Data shown: Begin

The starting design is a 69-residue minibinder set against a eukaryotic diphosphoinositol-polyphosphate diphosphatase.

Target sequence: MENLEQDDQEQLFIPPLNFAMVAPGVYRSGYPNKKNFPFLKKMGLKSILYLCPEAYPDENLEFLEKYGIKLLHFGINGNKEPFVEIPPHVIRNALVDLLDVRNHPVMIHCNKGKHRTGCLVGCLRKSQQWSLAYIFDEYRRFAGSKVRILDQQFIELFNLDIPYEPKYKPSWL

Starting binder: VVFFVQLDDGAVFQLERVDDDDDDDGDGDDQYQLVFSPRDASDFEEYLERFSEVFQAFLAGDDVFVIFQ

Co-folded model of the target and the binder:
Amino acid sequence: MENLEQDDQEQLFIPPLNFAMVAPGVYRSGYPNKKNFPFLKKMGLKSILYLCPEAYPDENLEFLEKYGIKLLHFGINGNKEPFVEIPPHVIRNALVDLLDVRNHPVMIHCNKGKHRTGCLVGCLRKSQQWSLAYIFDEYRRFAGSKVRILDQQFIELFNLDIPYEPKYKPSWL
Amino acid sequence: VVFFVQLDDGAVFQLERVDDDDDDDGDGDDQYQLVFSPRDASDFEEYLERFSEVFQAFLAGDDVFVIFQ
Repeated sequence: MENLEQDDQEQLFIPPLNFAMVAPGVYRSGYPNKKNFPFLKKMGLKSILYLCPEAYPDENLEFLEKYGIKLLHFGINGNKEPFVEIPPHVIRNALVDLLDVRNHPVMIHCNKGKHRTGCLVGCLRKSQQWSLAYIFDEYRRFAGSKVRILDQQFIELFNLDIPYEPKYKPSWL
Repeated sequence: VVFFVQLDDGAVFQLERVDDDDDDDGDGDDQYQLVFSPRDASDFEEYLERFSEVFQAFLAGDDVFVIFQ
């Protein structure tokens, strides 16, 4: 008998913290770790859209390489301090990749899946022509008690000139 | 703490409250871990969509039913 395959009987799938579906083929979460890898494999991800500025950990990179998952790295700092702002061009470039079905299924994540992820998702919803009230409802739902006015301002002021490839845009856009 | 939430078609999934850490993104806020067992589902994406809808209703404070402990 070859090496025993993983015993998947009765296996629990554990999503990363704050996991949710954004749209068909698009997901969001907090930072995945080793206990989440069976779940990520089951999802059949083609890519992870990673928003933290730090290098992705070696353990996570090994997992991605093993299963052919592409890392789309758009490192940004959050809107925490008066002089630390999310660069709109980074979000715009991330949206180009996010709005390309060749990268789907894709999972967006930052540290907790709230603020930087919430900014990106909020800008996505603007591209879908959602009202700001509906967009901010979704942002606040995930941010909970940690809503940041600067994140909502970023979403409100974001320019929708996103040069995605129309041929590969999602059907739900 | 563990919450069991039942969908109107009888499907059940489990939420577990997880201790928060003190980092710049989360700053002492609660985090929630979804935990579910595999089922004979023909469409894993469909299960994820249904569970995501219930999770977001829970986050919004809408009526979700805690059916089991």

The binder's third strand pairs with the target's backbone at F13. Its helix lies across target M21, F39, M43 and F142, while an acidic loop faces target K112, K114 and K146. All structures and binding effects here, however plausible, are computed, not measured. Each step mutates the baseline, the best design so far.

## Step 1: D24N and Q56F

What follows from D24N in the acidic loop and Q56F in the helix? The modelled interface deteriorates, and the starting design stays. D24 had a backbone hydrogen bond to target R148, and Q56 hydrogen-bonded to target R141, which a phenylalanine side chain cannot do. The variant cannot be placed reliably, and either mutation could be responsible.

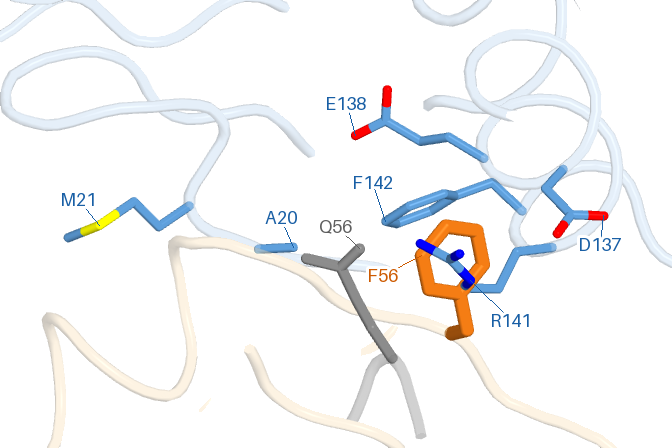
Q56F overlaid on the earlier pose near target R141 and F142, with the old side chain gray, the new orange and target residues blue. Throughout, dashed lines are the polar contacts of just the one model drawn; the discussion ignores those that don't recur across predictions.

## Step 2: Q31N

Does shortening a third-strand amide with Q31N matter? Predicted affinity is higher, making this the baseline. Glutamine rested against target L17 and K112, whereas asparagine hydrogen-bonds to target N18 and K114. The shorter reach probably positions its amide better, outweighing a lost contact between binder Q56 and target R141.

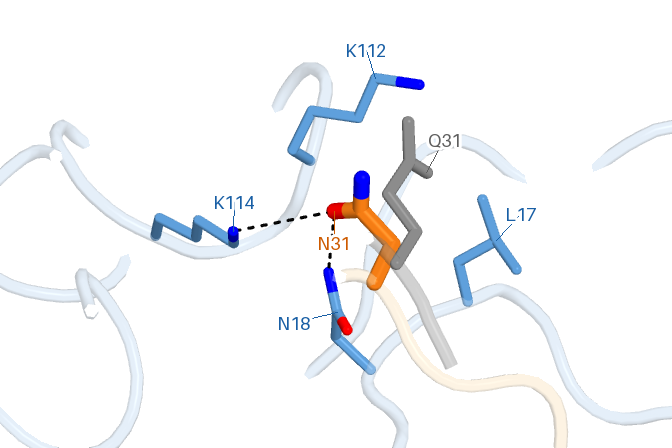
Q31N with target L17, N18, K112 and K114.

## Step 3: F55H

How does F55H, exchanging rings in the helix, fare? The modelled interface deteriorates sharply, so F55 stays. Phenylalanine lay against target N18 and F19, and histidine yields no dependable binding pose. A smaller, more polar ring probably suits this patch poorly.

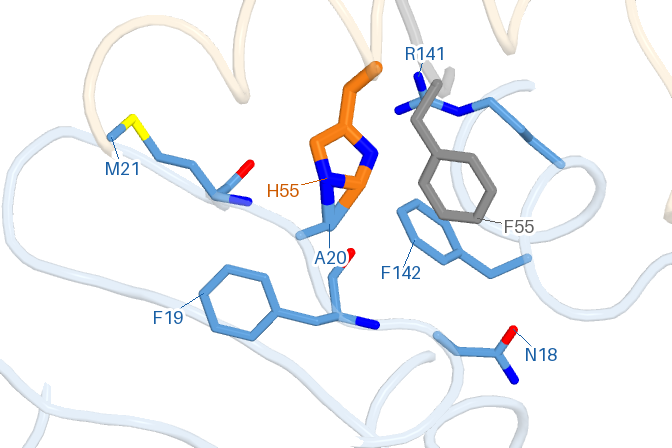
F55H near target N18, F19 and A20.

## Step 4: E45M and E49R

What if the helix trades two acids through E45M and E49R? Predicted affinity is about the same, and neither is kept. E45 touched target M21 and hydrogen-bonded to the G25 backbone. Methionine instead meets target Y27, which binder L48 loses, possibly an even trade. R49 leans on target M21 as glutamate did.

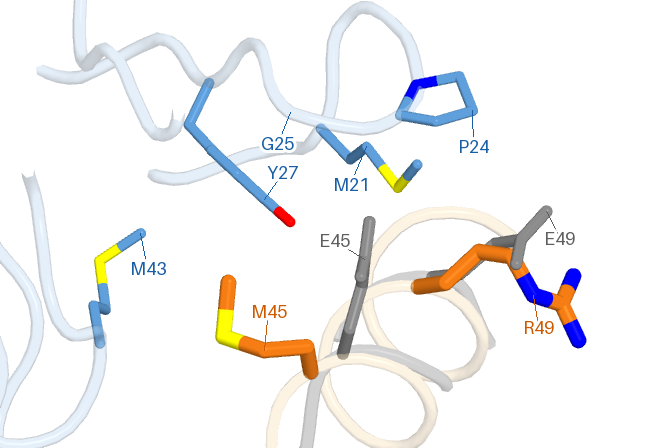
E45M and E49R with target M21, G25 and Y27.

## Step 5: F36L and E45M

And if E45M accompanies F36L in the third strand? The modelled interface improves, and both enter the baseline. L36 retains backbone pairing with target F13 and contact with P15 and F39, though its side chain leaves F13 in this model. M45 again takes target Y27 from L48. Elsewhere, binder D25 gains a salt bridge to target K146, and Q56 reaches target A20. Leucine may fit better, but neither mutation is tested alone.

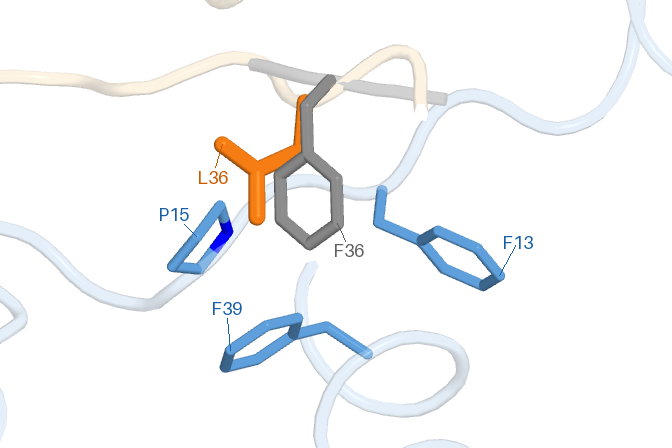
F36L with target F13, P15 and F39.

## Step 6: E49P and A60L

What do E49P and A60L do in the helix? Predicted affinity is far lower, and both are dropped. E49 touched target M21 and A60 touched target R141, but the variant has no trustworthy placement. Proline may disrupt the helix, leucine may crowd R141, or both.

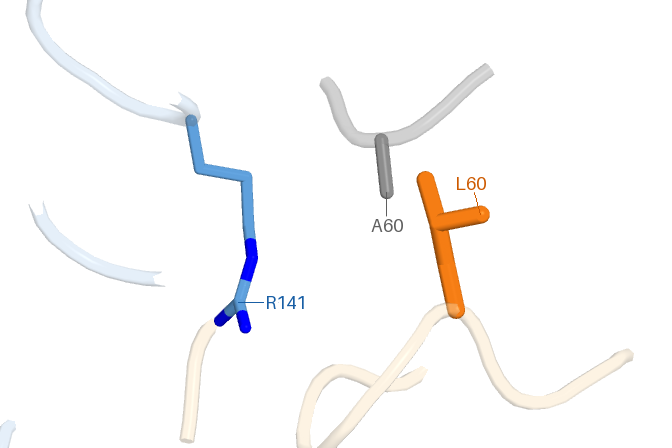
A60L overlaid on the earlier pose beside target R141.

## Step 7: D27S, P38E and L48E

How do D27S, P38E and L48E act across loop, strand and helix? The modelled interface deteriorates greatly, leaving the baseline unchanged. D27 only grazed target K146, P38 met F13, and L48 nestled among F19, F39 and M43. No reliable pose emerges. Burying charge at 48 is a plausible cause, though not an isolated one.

Data shown: End

In the records above, find the line with "Q31N with target L17, N18, K112 and K114." and the line with "## Step 7: D27S, P38E and L48E", then restate word for word only those two lines and all lines between, omitting pictures.

■ Answer section
Q31N with target L17, N18, K112 and K114.

## Step 3: F55H

How does F55H, exchanging rings in the helix, fare? The modelled interface deteriorates sharply, so F55 stays. Phenylalanine lay against target N18 and F19, and histidine yields no dependable binding pose. A smaller, more polar ring probably suits this patch poorly.

F55H near target N18, F19 and A20.

## Step 4: E45M and E49R

What if the helix trades two acids through E45M and E49R? Predicted affinity is about the same, and neither is kept. E45 touched target M21 and hydrogen-bonded to the G25 backbone. Methionine instead meets target Y27, which binder L48 loses, possibly an even trade. R49 leans on target M21 as glutamate did.

E45M and E49R with target M21, G25 and Y27.

## Step 5: F36L and E45M

And if E45M accompanies F36L in the third strand? The modelled interface improves, and both enter the baseline. L36 retains backbone pairing with target F13 and contact with P15 and F39, though its side chain leaves F13 in this model. M45 again takes target Y27 from L48. Elsewhere, binder D25 gains a salt bridge to target K146, and Q56 reaches target A20. Leucine may fit better, but neither mutation is tested alone.

F36L with target F13, P15 and F39.

## Step 6: E49P and A60L

What do E49P and A60L do in the helix? Predicted affinity is far lower, and both are dropped. E49 touched target M21 and A60 touched target R141, but the variant has no trustworthy placement. Proline may disrupt the helix, leucine may crowd R141, or both.

A60L overlaid on the earlier pose beside target R141.

## Step 7: D27S, P38E and L48E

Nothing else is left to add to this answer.